The list is still much heavier on politicos and media personalities than it is on people who actually say interesting things about politics, in my humble opinion (Check out my curated list of TechPolitics tweeters, which isn't ranked in any order, for an alternative window on the news of the day). But if you want to use Twitter just to get a dose of Headline News, the revised list of suggestions will do that for you.

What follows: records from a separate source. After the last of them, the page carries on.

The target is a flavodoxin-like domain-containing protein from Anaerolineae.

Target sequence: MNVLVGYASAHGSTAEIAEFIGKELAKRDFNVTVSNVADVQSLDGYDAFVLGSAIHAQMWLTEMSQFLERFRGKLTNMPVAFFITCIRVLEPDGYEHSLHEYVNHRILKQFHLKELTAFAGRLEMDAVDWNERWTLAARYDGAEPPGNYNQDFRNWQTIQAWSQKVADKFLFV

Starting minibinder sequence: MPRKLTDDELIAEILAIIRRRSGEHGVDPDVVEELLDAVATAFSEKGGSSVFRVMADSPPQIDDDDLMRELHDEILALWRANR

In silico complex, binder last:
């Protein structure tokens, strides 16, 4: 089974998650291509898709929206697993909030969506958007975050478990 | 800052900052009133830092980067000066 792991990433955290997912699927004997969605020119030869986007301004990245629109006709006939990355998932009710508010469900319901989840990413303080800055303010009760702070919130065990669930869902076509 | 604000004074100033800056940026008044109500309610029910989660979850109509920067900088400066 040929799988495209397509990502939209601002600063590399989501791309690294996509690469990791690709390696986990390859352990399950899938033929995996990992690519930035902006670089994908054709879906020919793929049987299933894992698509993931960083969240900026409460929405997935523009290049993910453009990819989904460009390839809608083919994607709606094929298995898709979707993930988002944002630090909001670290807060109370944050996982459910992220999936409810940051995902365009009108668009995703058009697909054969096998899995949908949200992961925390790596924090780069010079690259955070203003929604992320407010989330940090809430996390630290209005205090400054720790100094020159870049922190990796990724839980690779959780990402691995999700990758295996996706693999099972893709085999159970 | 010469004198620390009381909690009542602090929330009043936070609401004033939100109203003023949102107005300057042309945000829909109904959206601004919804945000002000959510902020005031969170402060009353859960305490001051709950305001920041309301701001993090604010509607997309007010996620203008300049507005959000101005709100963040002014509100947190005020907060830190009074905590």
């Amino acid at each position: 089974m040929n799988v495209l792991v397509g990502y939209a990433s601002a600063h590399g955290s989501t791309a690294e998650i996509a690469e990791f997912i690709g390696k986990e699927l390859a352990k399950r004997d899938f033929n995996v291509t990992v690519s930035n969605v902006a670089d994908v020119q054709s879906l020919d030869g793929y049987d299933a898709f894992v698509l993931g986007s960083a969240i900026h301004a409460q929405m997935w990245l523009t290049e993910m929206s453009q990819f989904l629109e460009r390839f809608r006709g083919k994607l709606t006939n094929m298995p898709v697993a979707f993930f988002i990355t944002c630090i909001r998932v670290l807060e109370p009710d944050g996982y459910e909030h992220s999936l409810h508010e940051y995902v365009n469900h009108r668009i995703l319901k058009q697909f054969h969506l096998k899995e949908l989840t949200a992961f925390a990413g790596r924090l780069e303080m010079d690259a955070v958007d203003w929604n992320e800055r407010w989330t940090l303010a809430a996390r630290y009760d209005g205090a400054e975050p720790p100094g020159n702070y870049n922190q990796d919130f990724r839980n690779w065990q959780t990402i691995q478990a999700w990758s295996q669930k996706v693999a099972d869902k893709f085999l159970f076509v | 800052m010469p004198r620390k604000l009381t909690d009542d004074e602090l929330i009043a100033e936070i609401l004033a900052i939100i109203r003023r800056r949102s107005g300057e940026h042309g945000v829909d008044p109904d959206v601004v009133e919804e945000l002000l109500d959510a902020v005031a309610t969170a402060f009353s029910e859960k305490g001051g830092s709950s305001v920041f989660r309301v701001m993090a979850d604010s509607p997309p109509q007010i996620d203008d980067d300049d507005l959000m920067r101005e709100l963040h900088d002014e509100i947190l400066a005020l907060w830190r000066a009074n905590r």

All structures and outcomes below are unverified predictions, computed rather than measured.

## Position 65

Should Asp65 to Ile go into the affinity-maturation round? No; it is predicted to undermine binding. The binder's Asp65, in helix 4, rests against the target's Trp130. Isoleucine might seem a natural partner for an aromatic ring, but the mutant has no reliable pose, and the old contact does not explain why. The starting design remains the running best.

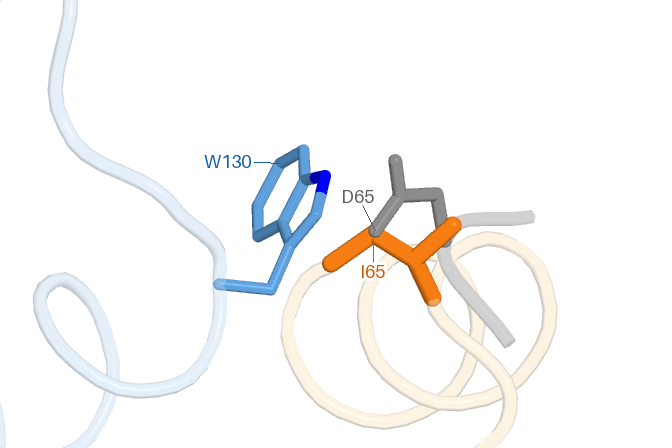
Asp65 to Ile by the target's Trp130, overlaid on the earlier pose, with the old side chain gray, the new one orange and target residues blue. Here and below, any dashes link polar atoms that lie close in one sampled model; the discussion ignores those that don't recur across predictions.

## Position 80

Unfortunately, Twitter has yet to explain how it comes up with any of these recommended users lists, so it's near impossible to judge if the changes made are editorial endorsements (or the opposite), and whether we should take them seriously as indications of the company's political tastes or economic interests, or just the semi-random choices of a low-level staffer. It's high time the company took a more pro-active stance in explaining these moves. Are they meant to be neutral options? If so, by what metric are they derived? Or are they actual favors to friends--and when those people are powerful politicians or media players, doesn't that create an appearance of impropriety?

If Google were to skew search results on a term like "politics" to favor one party or its favorite politicians, we'd be outraged. Yet here is Twitter producing an odd and unexplained list of suggested Politics users, and not a tweep...

UPDATE: Six hours later, I checked the recommendations for politics, and now it's a mishmash of the folks they had previously (Malkin is #1, followed by the HuffPostPol account and John Boehner). I give up. There's no rhyme or reason to this, it seems. Caveat emptor.